**Data for the task**
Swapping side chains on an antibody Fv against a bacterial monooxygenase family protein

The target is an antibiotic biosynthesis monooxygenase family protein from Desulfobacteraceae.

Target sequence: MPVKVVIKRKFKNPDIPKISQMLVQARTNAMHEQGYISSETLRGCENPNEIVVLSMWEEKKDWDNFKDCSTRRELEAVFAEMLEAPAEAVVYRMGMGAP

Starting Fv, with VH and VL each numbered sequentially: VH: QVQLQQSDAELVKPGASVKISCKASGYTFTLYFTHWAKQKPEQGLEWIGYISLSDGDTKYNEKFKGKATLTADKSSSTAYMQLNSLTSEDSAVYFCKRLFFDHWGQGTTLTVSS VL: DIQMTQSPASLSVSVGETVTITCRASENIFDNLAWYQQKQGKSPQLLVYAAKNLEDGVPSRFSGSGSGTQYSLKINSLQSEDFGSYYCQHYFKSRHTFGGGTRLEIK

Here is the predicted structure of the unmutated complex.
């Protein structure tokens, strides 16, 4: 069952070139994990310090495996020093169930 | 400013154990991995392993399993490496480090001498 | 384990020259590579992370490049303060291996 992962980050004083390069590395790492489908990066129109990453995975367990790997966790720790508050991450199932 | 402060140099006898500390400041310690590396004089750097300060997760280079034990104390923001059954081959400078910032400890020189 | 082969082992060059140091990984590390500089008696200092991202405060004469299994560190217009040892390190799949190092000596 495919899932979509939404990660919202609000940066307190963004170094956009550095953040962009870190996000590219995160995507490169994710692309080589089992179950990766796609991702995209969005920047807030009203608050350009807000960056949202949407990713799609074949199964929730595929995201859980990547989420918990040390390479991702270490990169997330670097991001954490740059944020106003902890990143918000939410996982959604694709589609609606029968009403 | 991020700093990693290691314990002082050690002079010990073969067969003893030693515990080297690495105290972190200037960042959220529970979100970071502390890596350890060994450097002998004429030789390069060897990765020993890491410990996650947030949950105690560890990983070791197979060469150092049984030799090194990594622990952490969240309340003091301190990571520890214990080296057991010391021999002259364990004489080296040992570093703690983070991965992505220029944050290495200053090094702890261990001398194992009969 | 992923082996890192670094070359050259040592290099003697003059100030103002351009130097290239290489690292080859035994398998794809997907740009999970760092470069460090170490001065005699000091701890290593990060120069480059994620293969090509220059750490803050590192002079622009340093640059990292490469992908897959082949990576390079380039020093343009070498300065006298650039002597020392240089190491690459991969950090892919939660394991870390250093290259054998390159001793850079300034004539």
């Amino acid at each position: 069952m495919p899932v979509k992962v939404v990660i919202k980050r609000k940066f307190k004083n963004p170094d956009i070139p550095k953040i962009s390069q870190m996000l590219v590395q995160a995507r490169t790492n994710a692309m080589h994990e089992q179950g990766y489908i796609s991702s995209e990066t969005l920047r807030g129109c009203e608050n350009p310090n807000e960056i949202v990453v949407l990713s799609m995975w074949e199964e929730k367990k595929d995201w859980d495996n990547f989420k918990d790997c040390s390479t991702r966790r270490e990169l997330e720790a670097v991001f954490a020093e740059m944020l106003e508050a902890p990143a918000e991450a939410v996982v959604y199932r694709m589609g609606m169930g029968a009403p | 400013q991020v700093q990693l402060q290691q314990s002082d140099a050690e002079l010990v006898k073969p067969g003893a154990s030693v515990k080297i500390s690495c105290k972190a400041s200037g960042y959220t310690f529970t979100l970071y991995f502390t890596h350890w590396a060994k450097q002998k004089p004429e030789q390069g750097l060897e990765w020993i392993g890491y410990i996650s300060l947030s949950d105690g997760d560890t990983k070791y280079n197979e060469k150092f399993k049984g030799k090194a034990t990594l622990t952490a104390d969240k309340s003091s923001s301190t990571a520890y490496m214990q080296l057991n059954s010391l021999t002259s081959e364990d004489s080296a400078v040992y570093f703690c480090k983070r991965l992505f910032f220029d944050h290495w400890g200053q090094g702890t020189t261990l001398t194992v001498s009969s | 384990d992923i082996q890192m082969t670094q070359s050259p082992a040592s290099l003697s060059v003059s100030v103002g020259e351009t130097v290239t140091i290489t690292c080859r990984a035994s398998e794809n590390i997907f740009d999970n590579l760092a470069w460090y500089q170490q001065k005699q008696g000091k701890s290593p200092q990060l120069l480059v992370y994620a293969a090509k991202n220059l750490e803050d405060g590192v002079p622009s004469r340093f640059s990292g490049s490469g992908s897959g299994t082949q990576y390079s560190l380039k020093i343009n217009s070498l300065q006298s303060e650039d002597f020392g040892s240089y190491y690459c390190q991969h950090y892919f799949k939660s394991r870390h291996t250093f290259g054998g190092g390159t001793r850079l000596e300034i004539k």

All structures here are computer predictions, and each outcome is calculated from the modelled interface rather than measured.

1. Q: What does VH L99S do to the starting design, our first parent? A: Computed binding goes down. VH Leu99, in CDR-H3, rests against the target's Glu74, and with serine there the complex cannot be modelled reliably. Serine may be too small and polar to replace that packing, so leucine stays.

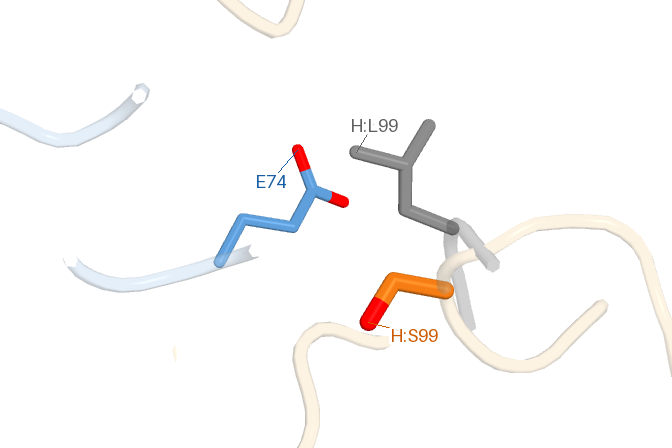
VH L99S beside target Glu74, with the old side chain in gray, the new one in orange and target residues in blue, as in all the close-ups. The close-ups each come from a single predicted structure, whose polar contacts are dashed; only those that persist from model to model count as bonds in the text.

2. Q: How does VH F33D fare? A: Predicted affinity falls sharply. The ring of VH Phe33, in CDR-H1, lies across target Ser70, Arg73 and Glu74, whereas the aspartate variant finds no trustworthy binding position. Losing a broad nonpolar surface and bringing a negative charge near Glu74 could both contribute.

...

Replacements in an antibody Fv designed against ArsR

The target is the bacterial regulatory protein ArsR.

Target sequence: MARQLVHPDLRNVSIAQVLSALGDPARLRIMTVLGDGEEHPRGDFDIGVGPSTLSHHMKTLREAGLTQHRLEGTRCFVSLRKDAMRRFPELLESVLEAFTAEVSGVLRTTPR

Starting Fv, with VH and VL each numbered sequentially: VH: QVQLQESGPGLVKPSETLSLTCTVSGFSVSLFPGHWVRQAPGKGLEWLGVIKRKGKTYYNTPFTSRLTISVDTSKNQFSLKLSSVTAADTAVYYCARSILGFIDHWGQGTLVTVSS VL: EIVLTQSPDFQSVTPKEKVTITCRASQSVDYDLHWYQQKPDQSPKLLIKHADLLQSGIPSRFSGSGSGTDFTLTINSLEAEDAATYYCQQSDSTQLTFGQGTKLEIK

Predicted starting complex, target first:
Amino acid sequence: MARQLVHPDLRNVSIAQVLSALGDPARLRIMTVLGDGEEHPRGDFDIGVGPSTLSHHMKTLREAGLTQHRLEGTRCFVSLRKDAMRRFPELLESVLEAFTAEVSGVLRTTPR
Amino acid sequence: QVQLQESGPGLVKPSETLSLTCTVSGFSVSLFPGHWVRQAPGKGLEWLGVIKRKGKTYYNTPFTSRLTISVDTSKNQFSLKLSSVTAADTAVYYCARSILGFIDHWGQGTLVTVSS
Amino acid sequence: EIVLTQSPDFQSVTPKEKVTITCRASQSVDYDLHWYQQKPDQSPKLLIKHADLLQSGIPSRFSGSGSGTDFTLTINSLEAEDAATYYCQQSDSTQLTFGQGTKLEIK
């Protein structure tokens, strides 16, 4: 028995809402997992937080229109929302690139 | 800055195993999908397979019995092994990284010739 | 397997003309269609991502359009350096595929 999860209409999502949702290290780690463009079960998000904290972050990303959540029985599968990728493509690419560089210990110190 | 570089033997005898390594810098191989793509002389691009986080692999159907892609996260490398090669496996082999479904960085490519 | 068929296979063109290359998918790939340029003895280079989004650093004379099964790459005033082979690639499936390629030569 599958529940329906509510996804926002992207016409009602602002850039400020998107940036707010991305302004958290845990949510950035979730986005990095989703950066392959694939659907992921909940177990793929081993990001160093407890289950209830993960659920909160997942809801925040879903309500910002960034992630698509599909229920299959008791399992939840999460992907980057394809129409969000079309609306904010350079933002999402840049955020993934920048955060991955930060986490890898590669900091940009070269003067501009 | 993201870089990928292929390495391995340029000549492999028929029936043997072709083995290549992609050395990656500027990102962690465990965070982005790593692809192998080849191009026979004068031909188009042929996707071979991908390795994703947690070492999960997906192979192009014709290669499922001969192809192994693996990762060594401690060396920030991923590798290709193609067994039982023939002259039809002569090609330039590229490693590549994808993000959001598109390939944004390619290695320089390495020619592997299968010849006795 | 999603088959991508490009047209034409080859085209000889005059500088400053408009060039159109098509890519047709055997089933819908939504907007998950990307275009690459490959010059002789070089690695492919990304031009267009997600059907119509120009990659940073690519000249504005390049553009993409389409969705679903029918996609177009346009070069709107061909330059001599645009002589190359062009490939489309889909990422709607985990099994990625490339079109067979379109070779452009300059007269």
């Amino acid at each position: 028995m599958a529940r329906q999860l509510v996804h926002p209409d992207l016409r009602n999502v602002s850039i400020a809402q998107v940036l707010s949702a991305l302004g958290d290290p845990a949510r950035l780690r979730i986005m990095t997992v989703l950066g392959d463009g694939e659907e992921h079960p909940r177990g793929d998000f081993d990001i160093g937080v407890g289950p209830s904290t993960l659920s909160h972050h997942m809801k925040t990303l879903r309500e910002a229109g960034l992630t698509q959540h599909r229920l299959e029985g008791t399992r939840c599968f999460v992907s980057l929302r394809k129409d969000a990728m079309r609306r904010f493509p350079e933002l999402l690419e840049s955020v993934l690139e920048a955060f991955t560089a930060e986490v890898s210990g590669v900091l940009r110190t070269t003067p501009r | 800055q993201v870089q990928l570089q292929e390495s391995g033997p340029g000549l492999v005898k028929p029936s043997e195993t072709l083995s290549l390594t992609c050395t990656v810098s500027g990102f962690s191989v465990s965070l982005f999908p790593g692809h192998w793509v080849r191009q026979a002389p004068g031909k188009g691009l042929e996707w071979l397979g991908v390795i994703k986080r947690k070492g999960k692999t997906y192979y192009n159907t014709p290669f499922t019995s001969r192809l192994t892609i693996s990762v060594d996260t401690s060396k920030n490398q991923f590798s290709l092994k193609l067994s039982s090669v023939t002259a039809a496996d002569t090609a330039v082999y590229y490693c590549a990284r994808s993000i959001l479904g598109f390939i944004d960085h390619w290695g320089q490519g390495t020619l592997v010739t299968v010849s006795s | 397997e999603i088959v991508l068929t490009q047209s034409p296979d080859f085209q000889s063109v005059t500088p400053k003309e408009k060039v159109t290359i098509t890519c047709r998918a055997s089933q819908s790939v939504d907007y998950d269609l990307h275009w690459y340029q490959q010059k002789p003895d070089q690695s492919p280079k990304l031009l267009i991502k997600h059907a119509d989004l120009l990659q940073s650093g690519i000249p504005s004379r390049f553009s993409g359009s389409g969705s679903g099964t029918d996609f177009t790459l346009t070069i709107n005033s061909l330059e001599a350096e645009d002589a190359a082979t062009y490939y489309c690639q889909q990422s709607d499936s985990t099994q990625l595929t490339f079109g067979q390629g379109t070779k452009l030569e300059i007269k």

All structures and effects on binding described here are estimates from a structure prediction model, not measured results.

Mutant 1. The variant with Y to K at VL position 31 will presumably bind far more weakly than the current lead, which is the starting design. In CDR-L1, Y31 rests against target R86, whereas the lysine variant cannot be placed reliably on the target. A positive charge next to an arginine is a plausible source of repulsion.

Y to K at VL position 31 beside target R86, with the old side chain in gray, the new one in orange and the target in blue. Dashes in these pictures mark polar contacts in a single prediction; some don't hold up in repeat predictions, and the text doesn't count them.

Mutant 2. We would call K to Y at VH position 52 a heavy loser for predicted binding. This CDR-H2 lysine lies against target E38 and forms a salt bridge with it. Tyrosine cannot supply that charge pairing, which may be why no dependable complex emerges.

**What the exercise asks**
Out of the entries, pull every line that mentions "count".

**Response to this task**
VH L99S beside target Glu74, with the old side chain in gray, the new one in orange and target residues in blue, as in all the close-ups. The close-ups each come from a single predicted structure, whose polar contacts are dashed; only those that persist from model to model count as bonds in the text.
Y to K at VL position 31 beside target R86, with the old side chain in gray, the new one in orange and the target in blue. Dashes in these pictures mark polar contacts in a single prediction; some don't hold up in repeat predictions, and the text doesn't count them.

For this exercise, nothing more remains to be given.